=== Work item ===
Look for "Q102E, with the" in the records below, then copy that line and every line after it, exactly and with nothing added.

=== Entries supplied ===
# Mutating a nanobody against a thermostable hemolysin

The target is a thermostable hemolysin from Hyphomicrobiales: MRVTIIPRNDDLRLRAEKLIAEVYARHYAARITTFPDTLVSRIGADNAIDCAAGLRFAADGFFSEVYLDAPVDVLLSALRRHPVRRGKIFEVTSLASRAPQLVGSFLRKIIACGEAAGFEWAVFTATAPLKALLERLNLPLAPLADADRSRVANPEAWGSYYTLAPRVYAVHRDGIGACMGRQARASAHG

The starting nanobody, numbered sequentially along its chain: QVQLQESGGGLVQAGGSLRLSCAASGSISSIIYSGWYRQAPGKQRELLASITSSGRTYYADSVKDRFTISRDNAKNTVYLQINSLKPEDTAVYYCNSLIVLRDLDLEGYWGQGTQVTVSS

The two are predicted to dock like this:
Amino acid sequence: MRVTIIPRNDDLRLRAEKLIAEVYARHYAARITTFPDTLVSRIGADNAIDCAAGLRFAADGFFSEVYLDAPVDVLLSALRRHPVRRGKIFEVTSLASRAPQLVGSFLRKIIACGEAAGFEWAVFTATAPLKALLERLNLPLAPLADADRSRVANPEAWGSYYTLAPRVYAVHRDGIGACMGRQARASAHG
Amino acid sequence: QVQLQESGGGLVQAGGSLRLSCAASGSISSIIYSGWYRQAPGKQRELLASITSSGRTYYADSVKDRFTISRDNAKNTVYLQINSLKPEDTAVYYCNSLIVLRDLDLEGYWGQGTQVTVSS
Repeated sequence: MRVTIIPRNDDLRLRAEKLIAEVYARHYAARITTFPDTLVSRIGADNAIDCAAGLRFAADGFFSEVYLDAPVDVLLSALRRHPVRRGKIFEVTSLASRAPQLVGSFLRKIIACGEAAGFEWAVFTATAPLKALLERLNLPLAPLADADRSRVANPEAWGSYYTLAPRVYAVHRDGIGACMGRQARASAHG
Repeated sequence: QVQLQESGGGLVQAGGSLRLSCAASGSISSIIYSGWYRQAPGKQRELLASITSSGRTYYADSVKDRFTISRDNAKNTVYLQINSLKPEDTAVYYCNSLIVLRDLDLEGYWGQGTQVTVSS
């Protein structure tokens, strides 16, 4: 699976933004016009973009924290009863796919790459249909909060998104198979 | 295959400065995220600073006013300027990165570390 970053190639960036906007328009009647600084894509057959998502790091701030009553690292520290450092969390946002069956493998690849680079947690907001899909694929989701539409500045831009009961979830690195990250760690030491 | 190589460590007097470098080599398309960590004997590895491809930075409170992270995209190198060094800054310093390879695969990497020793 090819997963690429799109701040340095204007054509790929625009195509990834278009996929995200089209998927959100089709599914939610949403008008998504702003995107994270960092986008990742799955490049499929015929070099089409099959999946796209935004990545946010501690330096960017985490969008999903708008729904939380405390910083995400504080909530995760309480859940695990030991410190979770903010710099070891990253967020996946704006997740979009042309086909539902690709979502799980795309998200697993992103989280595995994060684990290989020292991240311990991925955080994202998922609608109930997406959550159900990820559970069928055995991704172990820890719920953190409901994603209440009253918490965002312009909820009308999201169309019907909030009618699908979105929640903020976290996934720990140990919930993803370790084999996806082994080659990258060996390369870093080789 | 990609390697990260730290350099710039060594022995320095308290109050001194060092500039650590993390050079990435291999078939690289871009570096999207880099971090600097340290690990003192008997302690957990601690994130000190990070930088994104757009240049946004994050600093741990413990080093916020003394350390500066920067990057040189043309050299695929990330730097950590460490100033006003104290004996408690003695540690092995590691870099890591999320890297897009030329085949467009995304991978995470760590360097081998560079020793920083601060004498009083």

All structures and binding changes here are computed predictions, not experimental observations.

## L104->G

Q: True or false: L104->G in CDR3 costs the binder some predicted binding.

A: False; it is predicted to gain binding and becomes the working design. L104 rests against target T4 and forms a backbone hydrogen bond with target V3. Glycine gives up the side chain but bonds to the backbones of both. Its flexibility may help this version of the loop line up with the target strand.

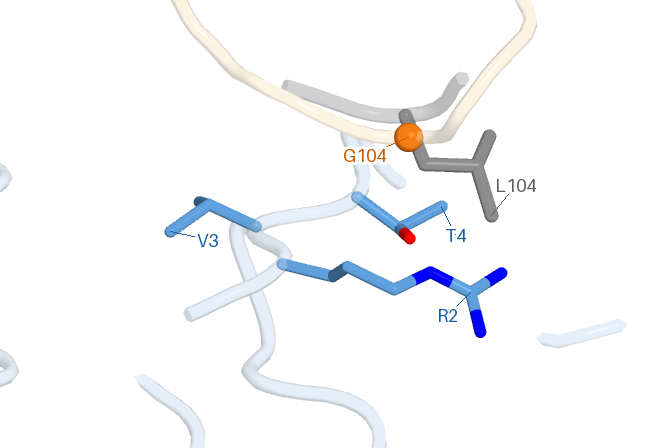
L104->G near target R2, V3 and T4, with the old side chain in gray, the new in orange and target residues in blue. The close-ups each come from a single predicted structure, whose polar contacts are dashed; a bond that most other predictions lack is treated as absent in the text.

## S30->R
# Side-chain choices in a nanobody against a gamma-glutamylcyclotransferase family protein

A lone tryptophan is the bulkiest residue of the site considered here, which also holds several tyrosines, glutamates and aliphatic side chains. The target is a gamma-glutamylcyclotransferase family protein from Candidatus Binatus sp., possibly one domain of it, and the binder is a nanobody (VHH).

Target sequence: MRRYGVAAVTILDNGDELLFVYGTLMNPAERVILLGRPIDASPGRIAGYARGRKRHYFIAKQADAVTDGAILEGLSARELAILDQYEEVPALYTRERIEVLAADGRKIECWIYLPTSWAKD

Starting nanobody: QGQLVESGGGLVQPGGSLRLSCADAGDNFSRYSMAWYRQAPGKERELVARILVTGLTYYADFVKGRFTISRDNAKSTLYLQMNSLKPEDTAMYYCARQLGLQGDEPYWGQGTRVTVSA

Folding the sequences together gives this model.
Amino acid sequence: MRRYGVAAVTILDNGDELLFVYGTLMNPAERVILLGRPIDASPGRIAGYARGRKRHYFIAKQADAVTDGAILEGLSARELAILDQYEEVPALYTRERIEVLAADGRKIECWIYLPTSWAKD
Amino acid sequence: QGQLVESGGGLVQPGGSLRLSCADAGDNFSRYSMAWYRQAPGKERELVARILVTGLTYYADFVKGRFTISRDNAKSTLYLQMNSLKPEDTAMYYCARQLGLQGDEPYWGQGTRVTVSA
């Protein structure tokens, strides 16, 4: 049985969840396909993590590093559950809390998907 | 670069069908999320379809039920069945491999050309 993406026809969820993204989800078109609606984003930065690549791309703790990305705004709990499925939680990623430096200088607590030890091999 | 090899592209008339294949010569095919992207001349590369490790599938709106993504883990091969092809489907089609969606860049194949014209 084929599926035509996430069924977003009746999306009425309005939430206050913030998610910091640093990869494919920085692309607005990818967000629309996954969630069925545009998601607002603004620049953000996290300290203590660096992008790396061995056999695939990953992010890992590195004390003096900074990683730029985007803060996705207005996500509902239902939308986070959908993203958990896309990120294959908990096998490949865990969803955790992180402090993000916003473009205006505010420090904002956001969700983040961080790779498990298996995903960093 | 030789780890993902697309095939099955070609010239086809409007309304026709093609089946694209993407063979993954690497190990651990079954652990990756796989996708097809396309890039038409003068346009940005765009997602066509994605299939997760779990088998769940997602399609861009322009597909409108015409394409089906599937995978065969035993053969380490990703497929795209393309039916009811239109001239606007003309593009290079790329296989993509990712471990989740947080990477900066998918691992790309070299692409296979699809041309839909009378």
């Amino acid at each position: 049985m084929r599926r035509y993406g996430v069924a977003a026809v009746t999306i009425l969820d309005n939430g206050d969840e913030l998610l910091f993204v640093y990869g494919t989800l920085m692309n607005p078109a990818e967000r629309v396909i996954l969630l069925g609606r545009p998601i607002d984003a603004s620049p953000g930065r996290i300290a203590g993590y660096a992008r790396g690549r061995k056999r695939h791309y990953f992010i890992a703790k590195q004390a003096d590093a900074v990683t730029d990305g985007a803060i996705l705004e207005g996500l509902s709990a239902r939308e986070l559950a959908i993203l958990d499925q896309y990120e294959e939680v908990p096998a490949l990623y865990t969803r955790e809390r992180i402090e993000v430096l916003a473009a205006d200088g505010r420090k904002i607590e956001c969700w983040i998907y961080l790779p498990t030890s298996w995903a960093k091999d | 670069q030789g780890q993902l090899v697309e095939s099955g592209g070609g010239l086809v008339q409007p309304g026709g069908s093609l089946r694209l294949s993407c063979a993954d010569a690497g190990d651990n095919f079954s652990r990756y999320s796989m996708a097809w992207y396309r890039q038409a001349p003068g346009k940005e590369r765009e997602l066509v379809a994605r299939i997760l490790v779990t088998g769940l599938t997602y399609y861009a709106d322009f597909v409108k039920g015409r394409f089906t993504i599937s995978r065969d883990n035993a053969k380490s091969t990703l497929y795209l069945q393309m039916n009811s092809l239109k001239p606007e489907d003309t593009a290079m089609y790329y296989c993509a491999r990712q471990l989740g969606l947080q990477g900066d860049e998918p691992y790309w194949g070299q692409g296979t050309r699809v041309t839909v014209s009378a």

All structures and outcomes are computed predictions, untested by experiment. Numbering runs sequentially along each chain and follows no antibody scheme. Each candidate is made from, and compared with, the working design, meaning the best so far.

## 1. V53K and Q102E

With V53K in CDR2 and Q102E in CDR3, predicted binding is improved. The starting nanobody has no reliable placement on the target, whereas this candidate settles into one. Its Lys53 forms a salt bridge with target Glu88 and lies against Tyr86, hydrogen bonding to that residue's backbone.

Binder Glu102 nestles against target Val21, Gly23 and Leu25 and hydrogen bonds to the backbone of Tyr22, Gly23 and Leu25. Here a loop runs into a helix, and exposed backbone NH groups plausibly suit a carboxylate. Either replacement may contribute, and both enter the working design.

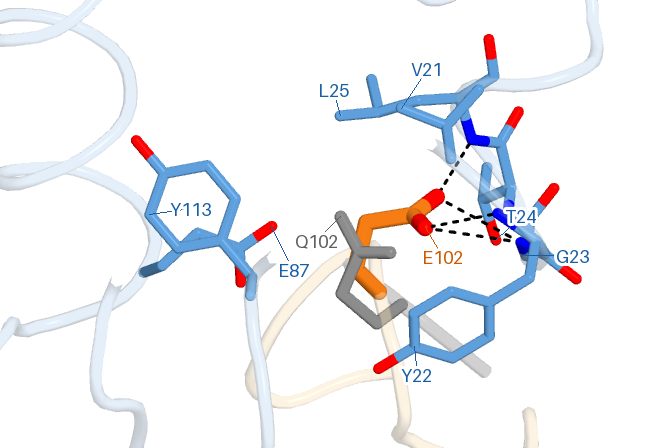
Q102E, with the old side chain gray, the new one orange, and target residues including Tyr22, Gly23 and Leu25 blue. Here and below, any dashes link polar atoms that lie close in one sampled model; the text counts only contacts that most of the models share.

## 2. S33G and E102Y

=== Task result ===
Q102E, with the old side chain gray, the new one orange, and target residues including Tyr22, Gly23 and Leu25 blue. Here and below, any dashes link polar atoms that lie close in one sampled model; the text counts only contacts that most of the models share.

## 2. S33G and E102Y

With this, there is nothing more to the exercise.